Я всегда удивлялся, почему это самые милые женщины не могут понять, как серьезны и тяжелы детские огорчения.

– Позже поест, – сказал я. – Не сейчас.

За столом Полли безудержно и невыносимо болтала о своих пони. Когда она ушла, Мэри спросила:

– Я думала… Как по‑твоему, это тот тип подстроил?

– Какой?

– Твой сэр Уильям. Он ведь Мэтью загипнотизировал. А под гипнозом можно внушить что угодно. Предположим, он ему сказал: «Завтра твой друг уйдет навсегда. Тебе будет нелегко с ним прощаться, но ты простишься, а он уйдет, и ты его со временем забудешь». Я в этом плохо разбираюсь, но ведь внушение может вылечить, правда?

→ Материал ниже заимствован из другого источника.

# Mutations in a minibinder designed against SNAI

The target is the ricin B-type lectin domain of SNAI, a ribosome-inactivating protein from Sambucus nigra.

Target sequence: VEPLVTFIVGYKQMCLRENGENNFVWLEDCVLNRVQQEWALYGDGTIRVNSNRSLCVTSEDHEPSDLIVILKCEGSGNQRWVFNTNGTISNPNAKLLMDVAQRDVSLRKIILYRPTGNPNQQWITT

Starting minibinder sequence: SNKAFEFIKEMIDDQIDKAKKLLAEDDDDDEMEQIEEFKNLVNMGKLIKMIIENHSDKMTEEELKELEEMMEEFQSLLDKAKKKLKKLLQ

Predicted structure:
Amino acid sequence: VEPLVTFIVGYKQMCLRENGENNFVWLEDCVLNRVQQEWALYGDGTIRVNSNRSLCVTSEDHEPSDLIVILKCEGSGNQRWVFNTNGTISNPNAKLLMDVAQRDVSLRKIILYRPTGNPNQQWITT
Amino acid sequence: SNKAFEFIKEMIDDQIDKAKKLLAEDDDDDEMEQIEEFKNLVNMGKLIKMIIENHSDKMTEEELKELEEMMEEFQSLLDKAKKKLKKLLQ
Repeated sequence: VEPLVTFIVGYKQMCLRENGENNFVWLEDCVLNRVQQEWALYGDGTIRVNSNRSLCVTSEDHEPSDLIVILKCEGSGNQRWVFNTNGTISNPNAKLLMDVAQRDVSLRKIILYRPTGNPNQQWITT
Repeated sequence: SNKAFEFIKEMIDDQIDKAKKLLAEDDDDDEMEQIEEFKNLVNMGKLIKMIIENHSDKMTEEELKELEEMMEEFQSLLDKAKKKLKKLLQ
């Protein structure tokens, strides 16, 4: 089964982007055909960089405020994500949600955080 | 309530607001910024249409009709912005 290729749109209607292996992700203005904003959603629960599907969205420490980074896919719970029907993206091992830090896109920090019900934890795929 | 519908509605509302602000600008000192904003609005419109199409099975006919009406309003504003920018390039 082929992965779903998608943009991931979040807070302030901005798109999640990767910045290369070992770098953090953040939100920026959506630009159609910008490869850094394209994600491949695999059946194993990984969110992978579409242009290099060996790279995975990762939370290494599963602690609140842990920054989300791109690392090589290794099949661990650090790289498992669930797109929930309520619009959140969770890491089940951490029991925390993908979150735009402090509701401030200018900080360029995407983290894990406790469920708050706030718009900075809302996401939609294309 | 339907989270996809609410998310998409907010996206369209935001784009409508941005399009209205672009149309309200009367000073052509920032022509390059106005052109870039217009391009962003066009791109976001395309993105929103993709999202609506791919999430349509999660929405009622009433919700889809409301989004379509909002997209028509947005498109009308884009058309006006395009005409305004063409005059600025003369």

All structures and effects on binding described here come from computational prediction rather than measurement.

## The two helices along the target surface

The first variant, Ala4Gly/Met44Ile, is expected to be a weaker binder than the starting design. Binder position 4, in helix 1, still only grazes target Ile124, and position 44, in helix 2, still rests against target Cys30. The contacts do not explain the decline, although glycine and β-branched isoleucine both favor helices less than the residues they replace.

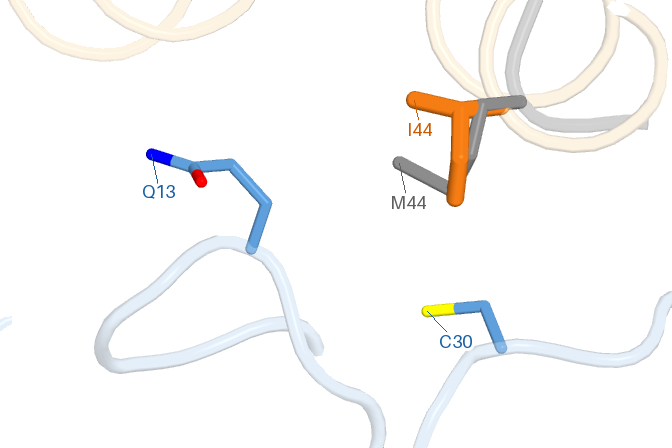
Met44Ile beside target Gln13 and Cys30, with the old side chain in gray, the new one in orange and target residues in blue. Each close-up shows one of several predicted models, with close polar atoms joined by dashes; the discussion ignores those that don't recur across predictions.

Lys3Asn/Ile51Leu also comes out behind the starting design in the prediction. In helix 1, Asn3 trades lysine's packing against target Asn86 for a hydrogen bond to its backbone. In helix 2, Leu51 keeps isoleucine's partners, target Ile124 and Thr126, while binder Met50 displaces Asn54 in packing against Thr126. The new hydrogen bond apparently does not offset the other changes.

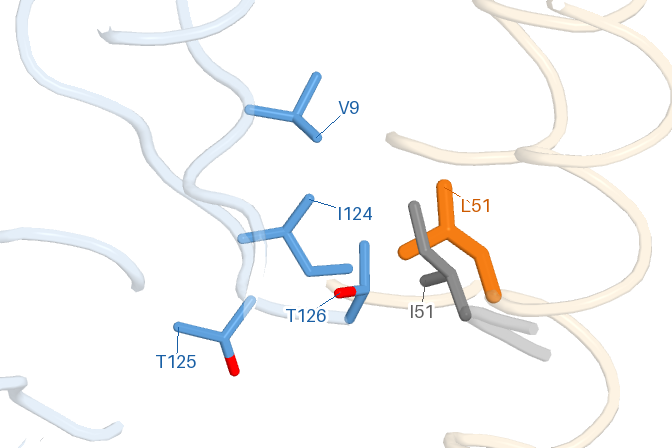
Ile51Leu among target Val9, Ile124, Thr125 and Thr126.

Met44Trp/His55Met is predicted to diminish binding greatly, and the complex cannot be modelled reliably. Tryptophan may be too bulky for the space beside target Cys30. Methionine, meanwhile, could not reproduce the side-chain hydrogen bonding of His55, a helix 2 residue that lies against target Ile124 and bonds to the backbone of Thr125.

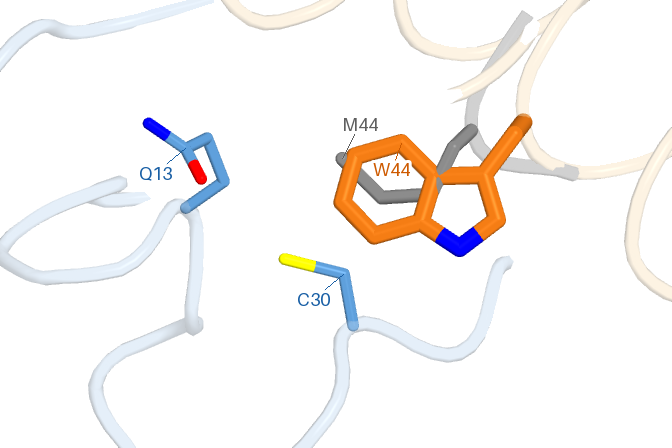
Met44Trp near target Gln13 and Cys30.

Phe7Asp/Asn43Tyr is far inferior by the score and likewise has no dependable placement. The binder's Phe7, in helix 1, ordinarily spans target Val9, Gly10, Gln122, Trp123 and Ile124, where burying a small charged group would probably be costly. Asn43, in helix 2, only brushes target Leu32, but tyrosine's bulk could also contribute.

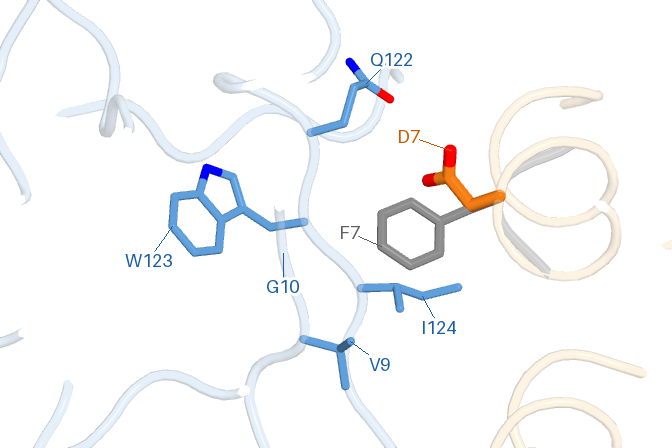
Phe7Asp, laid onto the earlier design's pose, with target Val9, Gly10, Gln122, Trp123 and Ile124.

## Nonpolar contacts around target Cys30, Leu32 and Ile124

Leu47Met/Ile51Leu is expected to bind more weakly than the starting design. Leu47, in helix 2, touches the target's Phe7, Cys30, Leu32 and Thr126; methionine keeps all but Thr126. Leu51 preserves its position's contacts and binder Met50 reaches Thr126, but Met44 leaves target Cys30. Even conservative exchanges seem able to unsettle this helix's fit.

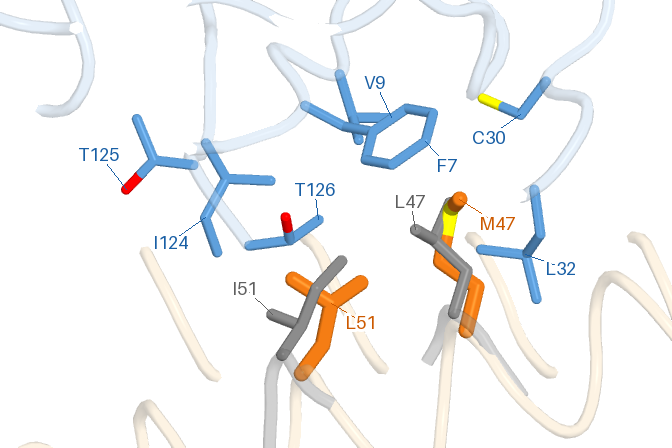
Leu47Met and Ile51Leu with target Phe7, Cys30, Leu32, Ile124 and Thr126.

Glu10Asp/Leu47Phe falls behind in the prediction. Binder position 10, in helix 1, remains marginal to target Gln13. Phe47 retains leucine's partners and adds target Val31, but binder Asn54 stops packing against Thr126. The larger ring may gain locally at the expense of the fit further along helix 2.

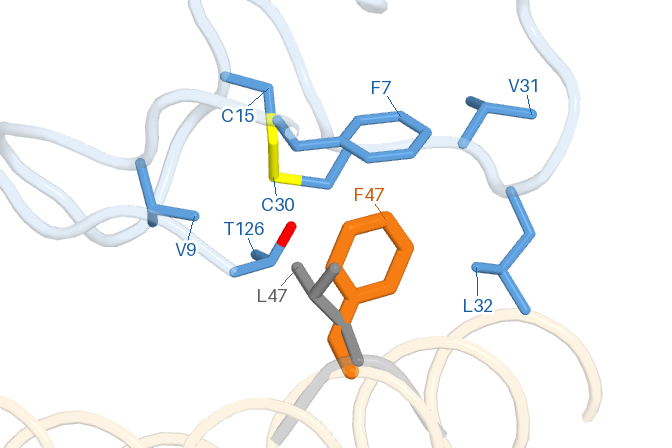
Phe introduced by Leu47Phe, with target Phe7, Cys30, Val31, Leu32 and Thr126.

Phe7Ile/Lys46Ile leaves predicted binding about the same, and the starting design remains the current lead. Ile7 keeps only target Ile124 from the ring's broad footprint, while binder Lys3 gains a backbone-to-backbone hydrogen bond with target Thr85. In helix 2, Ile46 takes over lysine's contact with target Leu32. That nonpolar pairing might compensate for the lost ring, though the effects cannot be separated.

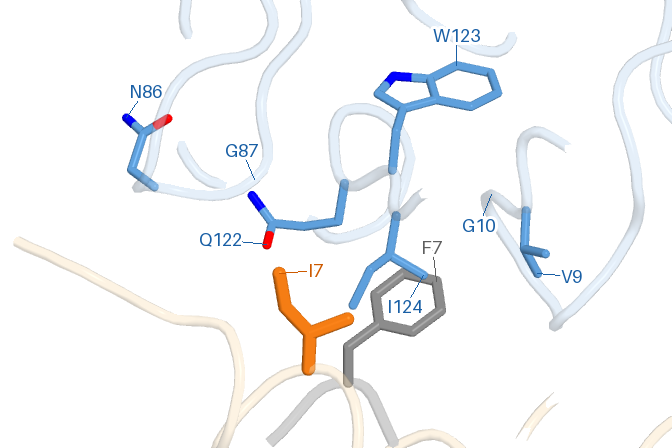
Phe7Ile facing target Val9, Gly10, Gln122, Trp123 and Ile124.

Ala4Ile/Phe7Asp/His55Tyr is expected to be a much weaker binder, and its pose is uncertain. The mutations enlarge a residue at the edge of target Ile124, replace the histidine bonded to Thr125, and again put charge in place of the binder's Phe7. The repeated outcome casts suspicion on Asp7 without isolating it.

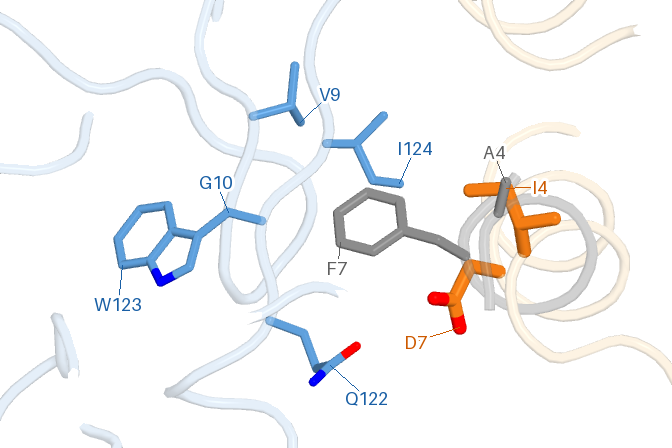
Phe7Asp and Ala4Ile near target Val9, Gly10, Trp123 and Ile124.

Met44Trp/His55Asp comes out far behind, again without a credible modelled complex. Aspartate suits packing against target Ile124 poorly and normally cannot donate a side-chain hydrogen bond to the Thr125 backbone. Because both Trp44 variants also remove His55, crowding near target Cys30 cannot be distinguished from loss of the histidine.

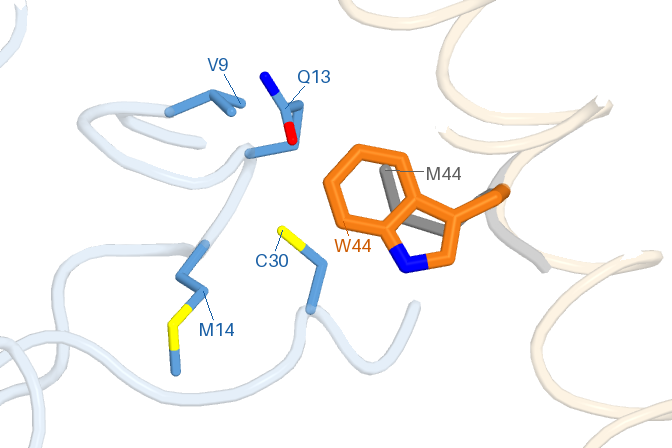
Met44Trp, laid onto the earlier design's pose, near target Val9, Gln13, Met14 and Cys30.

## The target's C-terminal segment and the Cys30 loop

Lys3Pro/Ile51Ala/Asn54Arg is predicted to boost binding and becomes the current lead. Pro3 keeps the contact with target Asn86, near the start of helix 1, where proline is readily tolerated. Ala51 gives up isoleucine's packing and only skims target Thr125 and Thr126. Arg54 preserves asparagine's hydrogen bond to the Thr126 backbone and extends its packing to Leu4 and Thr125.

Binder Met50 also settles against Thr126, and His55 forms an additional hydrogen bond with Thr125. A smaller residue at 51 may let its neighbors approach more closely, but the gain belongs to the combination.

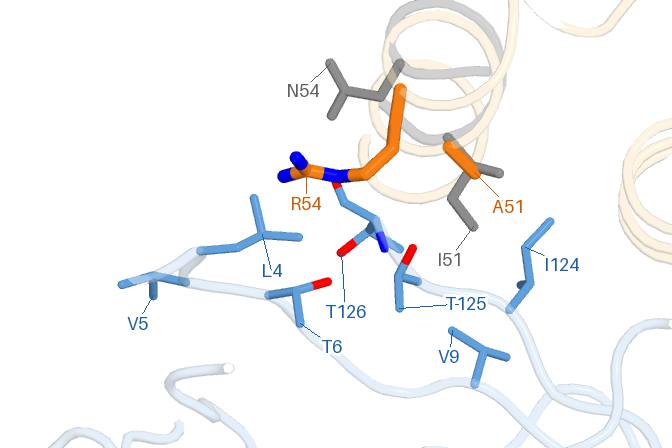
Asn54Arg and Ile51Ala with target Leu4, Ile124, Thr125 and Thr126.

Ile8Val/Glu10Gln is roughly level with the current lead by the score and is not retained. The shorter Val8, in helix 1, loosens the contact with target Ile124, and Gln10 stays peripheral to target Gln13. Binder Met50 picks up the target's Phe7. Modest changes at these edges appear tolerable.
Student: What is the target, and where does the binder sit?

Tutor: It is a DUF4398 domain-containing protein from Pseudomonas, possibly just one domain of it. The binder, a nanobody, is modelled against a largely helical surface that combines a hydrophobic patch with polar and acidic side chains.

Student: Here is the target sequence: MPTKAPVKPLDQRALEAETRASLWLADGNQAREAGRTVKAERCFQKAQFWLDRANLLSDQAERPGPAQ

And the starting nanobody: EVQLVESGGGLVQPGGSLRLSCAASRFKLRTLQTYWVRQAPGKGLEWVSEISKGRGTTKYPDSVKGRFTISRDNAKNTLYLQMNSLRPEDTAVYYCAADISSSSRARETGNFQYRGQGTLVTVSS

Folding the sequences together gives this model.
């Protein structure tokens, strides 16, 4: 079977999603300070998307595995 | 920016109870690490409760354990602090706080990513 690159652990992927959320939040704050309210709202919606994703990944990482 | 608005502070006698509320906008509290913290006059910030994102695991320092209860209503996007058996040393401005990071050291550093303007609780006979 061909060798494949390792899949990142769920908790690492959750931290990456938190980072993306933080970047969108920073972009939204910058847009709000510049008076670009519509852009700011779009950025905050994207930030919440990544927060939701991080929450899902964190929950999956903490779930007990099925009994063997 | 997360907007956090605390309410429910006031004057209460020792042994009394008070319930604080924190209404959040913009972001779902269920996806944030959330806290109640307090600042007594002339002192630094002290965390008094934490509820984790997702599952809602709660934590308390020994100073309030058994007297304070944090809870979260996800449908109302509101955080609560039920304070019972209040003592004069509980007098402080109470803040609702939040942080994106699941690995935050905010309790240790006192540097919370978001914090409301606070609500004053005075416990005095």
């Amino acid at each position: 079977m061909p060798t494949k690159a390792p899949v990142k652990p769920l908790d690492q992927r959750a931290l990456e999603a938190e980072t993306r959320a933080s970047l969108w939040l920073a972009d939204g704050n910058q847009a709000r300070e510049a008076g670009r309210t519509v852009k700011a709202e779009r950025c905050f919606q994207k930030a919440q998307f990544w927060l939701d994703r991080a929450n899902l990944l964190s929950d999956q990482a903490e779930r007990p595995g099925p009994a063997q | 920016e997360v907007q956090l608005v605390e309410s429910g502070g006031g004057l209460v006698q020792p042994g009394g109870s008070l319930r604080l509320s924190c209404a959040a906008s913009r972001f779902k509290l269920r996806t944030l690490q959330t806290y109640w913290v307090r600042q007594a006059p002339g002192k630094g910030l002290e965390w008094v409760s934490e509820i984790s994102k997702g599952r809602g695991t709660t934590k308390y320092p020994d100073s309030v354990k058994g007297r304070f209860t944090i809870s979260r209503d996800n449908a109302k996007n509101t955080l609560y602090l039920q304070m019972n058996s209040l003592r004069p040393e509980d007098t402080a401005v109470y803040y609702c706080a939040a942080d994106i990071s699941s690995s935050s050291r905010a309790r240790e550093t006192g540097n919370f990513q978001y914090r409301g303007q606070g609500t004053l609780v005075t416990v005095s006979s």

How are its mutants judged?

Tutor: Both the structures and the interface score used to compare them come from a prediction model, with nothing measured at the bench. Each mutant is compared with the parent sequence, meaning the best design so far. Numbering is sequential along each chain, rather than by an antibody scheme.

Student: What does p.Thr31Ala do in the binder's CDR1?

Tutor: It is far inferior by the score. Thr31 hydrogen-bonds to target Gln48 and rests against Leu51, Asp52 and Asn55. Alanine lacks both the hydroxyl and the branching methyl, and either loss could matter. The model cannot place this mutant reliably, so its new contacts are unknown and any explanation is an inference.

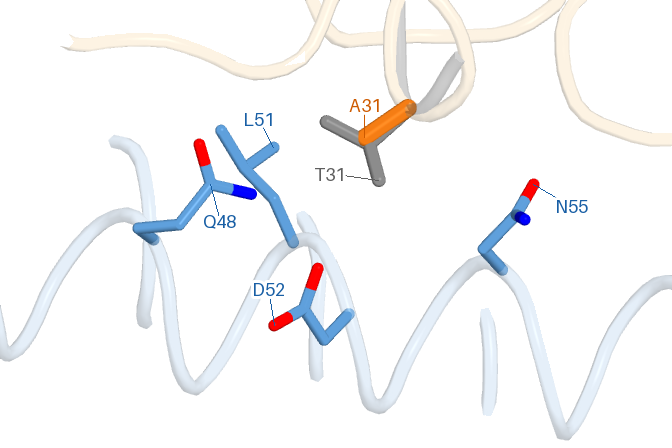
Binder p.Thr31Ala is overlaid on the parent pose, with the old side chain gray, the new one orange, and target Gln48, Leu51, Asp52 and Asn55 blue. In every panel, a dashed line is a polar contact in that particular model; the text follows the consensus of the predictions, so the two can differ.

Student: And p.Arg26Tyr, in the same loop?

– Вылечить? – переспросил я.

– Я хотела сказать…

– Ты хотела сказать, что, как прежде, считаешь Чокки выдумкой?

– Не то чтоб выдумкой…

– А плавание? И потом – ты же видела, как он рисовал на днях. Неужели ты еще считаешь…

– Я еще надеюсь. Все же это лучше, чем одержимость, о которой толковал твой Лендис. А сейчас как будто про нее и речи быть не может. Смотри: он идет к этому сэру, а на следующий день говорит тебе, что Чокки уходит…

Мне пришлось признать, что кое в чем она права; и я пожалел, что мало знаю о гипнозе вообще, а о вчерашнем – в частности. Кроме того, я пожалел, что, изгоняя Чокки, сэр Уильям не сумел провести это как можно менее болезненно.

Вообще я сердился на Торби. Я повел к нему Мэтью для диагноза, которого не услышал, а мне подсунули лечение, о котором я не просил. Чем больше я думал об этом, тем больше мне казалось, что он действовал не так как надо, а, точнее говоря, своевольно.

Перед сном мы зашли к Мэтью – вдруг ему захотелось есть? У него было тихо, он мерно дышал, и, осторожно прикрыв дверь, мы ушли.

Наутро, в воскресенье, мы не стали его будить. Мэтью выполз очень заспанный часам к десяти, глаза у него порозовели, вид стал совсем рассеянный, но аппетит к нему вернулся.